Ketika menjelang pemilu, masyarakat selalu disuguhi dengan janji-janji manis yang menggelora. Misalnya jutaan lapangan kerja akan dibuka. Inilah janji manis yang beracun, mereka berjanji pembangunan tanpa hutang, lapangan kerja berjuta-juta, menegakkan keadilan dan memburu koruptor.
Namun di balik janji itu, muncul pertanyaan yang mendasar: apakah ini narasi yang tulus dari atau sekadar manipulasi emosional demi sebuah kekuasaan?
Dalam dunia politik modern, narasi bukan sekadar alat komunikasi. Ia adalah senjata yang paling strategis.

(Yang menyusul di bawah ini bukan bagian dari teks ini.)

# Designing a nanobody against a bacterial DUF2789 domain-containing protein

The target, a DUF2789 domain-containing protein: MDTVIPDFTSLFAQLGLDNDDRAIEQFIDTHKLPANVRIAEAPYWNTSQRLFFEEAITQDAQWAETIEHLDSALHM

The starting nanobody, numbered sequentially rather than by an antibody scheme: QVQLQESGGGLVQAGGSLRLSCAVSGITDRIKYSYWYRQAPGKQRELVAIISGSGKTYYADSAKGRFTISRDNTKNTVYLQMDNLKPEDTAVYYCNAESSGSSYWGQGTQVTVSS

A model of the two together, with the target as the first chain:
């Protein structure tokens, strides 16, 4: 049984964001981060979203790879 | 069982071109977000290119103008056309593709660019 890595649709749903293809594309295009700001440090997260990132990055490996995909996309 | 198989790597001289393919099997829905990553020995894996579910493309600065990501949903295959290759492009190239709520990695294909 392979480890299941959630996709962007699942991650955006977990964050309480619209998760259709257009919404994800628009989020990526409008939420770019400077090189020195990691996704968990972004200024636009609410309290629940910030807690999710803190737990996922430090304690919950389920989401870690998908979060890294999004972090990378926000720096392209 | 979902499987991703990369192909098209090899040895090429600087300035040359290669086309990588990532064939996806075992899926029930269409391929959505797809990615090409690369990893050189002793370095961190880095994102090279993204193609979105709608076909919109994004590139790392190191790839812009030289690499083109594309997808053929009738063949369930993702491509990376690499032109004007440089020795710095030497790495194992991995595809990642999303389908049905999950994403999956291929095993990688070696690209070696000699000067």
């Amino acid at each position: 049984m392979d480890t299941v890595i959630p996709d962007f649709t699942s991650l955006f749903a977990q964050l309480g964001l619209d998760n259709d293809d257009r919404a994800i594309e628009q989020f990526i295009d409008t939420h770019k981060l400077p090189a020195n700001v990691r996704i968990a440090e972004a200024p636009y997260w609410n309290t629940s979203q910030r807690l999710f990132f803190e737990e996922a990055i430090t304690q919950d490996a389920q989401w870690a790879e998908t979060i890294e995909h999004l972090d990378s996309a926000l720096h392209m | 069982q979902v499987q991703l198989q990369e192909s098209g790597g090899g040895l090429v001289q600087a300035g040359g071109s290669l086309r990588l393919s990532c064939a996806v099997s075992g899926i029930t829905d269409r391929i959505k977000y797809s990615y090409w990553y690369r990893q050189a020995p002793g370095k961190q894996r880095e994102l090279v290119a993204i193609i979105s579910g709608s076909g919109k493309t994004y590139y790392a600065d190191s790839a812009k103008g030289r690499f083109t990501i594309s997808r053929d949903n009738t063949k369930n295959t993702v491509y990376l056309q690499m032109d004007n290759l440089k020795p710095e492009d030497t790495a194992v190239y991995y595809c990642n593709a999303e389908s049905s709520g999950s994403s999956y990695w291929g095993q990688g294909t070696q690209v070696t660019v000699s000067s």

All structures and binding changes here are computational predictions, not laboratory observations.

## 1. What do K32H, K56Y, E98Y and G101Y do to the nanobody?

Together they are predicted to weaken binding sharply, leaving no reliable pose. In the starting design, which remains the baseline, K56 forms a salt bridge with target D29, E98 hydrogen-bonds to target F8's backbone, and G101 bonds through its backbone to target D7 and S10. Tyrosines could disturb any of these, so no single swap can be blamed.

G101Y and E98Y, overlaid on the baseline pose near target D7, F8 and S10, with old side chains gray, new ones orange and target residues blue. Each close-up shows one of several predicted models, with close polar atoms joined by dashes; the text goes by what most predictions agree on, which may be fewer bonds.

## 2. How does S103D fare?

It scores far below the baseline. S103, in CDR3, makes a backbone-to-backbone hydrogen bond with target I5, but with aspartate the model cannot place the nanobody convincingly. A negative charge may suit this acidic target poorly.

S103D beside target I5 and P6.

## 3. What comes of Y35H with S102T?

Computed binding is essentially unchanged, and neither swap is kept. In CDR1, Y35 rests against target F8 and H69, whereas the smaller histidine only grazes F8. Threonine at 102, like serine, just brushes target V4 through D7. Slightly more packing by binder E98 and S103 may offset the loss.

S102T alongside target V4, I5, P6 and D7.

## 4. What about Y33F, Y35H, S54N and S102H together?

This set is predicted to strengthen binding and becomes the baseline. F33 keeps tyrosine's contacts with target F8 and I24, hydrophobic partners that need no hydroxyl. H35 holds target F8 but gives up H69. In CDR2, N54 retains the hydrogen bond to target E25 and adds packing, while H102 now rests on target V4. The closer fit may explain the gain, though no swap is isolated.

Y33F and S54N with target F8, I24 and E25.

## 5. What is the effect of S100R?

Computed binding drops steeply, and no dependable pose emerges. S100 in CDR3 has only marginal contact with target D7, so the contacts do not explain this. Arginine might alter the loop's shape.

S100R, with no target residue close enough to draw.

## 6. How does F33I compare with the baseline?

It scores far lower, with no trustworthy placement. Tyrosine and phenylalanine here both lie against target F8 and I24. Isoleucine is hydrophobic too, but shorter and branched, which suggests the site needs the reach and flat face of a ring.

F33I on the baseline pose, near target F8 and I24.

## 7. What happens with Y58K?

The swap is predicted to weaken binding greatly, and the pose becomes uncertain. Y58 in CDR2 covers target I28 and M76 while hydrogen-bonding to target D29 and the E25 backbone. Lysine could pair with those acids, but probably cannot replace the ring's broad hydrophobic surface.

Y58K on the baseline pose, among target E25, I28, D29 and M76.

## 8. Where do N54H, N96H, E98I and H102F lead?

Narasi politik adalah menyatukan sebuah gagasan, emosi, dan visi misi dalam satu bingkai cerita yang menggugah.
Lewat sebuah narasi epik, seorang politisi bisa mengubah masalah menjadi momentum, kegagalan menjadi harapan, dan ketakutan menjadi keyakinan. Namun, di sinilah garis merah antara narasi dan manipulasi mulai kabur.
Narasi sebagai Alat Legitimasi
Narasi politik sebenarnya berperan membangun sebuah legitimasi. Pemimpin yang sukses sering kali mahir menciptakan "cerita besar" yang bisa dipercaya rakyat. Misalnya, narasi "perubahan" yang melekat kuat pada kampanye para tokoh-tokoh dunia seperti Barack Obama, Jokowi atau Prabowo.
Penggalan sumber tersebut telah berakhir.